• **INSTRUCTIONS FOR THE TASK**:
Print the first line of the material below and each line after it, exactly as written, ending with the line that contains "Computed backbone of".

Start of SUPPLIED ENTRIES

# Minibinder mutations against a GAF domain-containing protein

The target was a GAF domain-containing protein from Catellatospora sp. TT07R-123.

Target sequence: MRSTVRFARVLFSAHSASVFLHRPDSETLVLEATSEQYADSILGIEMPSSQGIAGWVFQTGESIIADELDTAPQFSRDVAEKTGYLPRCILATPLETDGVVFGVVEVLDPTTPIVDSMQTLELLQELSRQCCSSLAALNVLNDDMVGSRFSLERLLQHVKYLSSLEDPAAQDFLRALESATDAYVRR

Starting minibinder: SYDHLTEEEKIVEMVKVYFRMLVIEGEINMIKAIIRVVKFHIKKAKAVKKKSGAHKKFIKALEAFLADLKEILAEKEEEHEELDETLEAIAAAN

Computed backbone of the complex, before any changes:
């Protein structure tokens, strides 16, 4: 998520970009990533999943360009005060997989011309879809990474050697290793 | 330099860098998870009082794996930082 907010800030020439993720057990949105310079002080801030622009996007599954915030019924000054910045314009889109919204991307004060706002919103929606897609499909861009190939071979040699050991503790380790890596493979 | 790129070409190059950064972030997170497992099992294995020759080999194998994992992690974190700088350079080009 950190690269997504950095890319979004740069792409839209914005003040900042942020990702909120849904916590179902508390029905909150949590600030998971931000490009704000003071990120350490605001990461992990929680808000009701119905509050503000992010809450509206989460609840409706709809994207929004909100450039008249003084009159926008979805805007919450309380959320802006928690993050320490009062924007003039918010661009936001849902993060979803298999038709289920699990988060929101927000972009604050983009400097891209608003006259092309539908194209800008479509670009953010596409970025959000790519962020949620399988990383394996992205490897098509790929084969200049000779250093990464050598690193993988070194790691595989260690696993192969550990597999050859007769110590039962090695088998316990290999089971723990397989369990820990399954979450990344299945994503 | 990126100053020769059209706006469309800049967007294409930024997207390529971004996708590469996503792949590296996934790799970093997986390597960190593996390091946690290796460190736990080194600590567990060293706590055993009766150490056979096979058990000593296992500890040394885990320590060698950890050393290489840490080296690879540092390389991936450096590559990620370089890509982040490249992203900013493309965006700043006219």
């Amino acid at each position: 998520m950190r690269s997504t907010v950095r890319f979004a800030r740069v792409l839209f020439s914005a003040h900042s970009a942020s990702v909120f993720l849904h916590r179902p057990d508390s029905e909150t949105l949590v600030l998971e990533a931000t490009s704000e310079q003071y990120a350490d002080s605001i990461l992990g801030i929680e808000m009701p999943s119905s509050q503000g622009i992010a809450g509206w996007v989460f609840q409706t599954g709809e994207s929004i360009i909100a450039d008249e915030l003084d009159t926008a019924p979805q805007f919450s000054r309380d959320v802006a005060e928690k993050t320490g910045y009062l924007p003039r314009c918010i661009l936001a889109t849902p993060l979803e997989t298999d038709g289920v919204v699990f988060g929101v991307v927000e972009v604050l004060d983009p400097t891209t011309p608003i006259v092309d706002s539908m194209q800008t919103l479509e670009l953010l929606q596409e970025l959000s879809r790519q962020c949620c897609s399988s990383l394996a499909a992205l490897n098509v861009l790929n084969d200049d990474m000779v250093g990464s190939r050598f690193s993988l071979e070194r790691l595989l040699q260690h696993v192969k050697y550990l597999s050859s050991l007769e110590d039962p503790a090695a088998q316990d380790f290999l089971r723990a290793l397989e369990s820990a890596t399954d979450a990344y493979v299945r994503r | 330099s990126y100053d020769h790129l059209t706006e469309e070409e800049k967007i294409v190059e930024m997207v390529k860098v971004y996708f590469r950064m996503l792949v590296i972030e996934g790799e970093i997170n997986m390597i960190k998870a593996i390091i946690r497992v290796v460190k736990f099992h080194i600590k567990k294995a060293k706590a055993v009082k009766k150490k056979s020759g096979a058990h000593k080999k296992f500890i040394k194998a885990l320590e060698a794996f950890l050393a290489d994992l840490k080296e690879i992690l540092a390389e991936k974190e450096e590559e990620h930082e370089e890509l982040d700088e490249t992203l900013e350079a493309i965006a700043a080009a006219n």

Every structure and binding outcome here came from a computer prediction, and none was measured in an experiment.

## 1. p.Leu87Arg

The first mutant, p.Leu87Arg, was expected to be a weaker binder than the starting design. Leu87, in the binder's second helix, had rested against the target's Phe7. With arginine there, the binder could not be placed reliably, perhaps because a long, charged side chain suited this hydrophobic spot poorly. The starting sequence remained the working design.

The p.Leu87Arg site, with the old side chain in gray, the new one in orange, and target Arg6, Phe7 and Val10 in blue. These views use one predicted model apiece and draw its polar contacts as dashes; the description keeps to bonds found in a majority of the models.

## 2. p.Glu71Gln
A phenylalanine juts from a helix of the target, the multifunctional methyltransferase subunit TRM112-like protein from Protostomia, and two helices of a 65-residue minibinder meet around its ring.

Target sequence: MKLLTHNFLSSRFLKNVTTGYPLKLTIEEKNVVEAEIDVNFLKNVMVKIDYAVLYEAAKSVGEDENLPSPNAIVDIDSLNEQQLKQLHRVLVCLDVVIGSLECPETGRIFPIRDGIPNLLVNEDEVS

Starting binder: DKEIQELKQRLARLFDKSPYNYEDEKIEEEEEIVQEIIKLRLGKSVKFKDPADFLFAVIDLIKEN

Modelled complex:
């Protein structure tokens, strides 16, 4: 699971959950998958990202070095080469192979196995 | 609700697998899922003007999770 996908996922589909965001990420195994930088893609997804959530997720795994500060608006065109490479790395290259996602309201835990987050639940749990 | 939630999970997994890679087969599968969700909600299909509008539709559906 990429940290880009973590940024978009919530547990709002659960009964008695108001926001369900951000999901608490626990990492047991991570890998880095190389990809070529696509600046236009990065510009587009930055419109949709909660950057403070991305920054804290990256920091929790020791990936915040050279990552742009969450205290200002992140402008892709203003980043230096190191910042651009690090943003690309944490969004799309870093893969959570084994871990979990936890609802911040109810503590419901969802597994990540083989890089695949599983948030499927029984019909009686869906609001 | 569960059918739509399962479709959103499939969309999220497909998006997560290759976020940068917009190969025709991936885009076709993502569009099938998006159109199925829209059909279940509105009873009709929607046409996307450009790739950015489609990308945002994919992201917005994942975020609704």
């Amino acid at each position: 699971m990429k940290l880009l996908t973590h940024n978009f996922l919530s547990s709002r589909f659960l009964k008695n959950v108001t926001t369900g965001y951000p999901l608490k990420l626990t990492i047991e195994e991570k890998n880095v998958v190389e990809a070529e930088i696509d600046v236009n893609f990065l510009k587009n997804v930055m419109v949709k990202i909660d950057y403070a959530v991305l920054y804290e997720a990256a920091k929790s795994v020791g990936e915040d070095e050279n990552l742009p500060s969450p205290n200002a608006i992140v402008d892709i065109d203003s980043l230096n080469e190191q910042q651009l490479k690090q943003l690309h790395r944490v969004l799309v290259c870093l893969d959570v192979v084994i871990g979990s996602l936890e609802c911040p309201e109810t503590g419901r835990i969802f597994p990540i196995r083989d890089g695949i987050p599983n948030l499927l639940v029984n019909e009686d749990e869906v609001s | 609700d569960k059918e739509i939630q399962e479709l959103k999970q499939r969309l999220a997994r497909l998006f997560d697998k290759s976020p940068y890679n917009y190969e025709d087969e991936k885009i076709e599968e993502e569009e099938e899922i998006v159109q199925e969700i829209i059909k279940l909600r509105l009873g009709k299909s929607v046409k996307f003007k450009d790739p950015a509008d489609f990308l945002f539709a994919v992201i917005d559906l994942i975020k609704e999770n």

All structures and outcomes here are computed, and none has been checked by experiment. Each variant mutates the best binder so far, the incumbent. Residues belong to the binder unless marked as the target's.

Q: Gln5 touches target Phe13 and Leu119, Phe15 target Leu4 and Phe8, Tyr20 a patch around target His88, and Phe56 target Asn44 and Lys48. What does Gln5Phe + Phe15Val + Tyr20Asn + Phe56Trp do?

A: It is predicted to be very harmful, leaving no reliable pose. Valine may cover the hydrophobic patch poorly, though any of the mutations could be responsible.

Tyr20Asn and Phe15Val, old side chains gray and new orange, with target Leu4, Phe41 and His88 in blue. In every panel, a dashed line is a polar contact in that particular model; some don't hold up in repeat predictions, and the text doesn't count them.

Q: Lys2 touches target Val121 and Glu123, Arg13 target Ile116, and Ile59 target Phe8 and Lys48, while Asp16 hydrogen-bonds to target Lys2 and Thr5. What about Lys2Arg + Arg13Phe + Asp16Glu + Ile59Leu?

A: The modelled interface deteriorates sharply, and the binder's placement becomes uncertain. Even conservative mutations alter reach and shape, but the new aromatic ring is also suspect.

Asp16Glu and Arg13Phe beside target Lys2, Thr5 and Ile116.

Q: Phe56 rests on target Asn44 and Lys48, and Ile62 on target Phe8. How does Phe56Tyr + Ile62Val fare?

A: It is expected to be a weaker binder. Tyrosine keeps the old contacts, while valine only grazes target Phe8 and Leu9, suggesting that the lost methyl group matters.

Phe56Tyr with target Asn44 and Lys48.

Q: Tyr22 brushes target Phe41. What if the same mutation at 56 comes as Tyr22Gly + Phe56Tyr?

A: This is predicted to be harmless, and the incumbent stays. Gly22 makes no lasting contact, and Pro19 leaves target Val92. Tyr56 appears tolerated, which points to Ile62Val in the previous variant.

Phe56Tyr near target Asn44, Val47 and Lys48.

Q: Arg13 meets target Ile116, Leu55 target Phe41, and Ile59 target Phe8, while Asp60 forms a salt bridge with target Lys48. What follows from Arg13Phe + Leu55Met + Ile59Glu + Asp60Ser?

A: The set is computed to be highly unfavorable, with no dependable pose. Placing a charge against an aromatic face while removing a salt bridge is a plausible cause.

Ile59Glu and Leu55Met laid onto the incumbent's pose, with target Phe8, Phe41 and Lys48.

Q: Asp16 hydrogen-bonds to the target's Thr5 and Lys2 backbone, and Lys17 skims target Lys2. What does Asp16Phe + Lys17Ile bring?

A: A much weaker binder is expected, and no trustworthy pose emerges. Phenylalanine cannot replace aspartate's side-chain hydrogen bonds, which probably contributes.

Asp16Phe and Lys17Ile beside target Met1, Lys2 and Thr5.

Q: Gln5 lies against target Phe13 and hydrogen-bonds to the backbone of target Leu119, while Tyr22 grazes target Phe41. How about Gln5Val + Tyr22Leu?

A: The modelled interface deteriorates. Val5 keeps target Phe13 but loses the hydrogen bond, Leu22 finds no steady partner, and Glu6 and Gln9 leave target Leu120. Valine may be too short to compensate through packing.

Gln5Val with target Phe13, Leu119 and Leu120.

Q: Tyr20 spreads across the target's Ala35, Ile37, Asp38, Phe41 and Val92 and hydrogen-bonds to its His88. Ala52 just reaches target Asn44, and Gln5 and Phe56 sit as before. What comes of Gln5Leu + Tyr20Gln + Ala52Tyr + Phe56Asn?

End of SUPPLIED ENTRIES

• **WRITTEN RESPONSE**:
# Minibinder mutations against a GAF domain-containing protein

The target was a GAF domain-containing protein from Catellatospora sp. TT07R-123.

Target sequence: MRSTVRFARVLFSAHSASVFLHRPDSETLVLEATSEQYADSILGIEMPSSQGIAGWVFQTGESIIADELDTAPQFSRDVAEKTGYLPRCILATPLETDGVVFGVVEVLDPTTPIVDSMQTLELLQELSRQCCSSLAALNVLNDDMVGSRFSLERLLQHVKYLSSLEDPAAQDFLRALESATDAYVRR

Starting minibinder: SYDHLTEEEKIVEMVKVYFRMLVIEGEINMIKAIIRVVKFHIKKAKAVKKKSGAHKKFIKALEAFLADLKEILAEKEEEHEELDETLEAIAAAN

Computed backbone of the complex, before any changes:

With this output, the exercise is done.